Initial Data for Black Holes and Black Strings in 5d

TL;DR

A phase transition is found within the family of hypersurfaces containing apparent horizons of black objects in a 5D spacetime with one coordinate compactified on a circle: the horizon has different topology for different parameters.

Abstract

We explore time-symmetric hypersurfaces containing apparent horizons of black objects in a 5d spacetime with one coordinate compactified on a circle. We find a phase transition within the family of such hypersurfaces: the horizon has different topology for different parameters.

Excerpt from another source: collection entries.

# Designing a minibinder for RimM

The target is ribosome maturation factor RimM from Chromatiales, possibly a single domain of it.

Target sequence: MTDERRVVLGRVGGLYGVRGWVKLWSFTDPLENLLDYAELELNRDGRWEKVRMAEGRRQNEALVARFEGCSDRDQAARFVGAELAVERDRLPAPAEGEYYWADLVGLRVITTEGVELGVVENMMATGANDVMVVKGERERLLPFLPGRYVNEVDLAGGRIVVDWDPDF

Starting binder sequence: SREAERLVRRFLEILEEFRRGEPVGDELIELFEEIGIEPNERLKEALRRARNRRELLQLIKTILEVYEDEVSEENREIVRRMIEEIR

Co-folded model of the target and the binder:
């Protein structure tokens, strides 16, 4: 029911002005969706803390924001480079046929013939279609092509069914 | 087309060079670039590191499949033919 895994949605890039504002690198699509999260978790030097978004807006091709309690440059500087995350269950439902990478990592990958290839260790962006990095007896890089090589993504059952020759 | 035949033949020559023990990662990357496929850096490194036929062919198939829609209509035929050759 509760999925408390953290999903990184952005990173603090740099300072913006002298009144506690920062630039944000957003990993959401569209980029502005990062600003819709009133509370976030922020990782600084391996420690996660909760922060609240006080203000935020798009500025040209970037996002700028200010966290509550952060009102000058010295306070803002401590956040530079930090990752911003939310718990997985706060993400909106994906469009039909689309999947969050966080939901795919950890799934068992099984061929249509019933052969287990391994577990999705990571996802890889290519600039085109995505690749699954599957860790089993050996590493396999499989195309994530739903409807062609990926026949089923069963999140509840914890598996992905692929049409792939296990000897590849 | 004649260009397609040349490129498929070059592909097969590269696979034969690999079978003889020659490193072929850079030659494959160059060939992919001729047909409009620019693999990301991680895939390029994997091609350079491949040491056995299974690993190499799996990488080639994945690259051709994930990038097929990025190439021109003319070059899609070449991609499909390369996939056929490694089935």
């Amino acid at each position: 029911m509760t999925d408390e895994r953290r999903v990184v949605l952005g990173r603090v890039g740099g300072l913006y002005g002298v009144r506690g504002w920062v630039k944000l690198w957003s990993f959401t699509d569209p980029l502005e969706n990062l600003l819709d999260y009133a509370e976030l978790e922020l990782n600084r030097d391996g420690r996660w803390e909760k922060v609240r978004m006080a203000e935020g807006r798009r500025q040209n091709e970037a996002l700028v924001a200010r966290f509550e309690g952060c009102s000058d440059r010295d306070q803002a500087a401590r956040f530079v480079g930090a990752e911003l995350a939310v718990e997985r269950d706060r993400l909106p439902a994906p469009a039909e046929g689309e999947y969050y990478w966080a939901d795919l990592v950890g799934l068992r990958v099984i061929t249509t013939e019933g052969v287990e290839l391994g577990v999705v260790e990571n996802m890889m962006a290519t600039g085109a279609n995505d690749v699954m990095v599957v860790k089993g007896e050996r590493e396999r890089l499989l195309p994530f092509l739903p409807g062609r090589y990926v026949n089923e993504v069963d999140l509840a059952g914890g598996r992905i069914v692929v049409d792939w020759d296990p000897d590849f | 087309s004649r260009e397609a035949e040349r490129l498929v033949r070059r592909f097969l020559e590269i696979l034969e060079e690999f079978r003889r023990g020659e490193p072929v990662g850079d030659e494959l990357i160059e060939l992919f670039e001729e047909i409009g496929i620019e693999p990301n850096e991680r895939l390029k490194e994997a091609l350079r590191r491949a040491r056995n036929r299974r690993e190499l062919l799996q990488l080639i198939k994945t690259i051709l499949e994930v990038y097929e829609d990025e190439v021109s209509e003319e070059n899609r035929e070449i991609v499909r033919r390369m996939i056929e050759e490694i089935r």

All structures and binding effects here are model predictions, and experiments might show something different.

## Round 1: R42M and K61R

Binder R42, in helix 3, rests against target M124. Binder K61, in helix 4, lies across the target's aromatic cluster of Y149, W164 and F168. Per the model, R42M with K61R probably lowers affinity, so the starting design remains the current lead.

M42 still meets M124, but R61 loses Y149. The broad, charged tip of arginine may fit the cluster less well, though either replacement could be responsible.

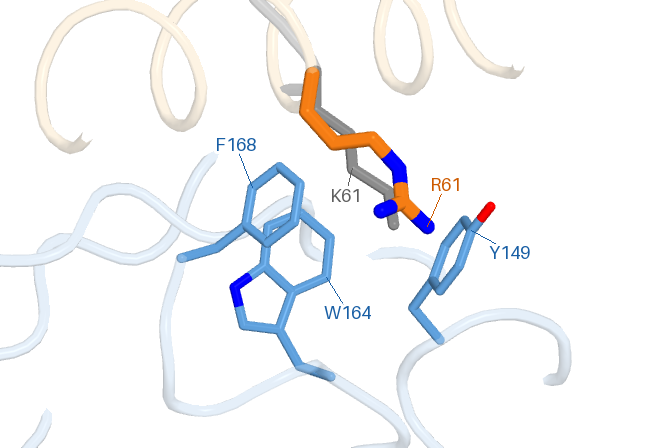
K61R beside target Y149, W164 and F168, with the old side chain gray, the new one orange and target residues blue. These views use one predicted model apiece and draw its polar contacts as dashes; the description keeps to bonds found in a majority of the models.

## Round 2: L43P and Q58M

The topology varies from $S^3$ to $S^2 \times S^1$. This phase transition is discontinuous -- the topology of the horizon changes abruptly. We explore the behavior around the critical point and present a possible phase diagram.

Figures (3)

• Figure 1: Contours of $\psi$. Upper panel: $\zeta \simeq 1.85$ and there is a non-uniform BS. Bottom panel: $\zeta \simeq 1.7$ and there is a BH. In both plots one observes how the deformation of the contour lines fades asymptotically. We plot also the apparent horizons in both cases. These are designated by thick curves. In the upper plot that corresponds to the BS phase there are two horizons. The inner spherical apparent horizon, designated by the dotted thick curve, and the outer cylindrical horizon, designated by the solid curve.
• Figure 2: The path in the configuration space of the numerical solutions. The BH (BS) phase is displayed in the bottom (top) panel. In both panels the horizontal dashed line that is located at $\zeta_c\simeq 1.78$ designates the $BS\rightarrow BH$ transition point. Above this line there is BS phase, while below the line there is the BH phase. The BS becomes uniform at $\zeta \simeq 3.0$ and the BH becomes spherical at $\zeta \simeq 0.15.$
• Figure 3: The proper distance from the BH to the reflection plane $z=L$ does not decrease to zero but tends to a finite value as we approach the transition point.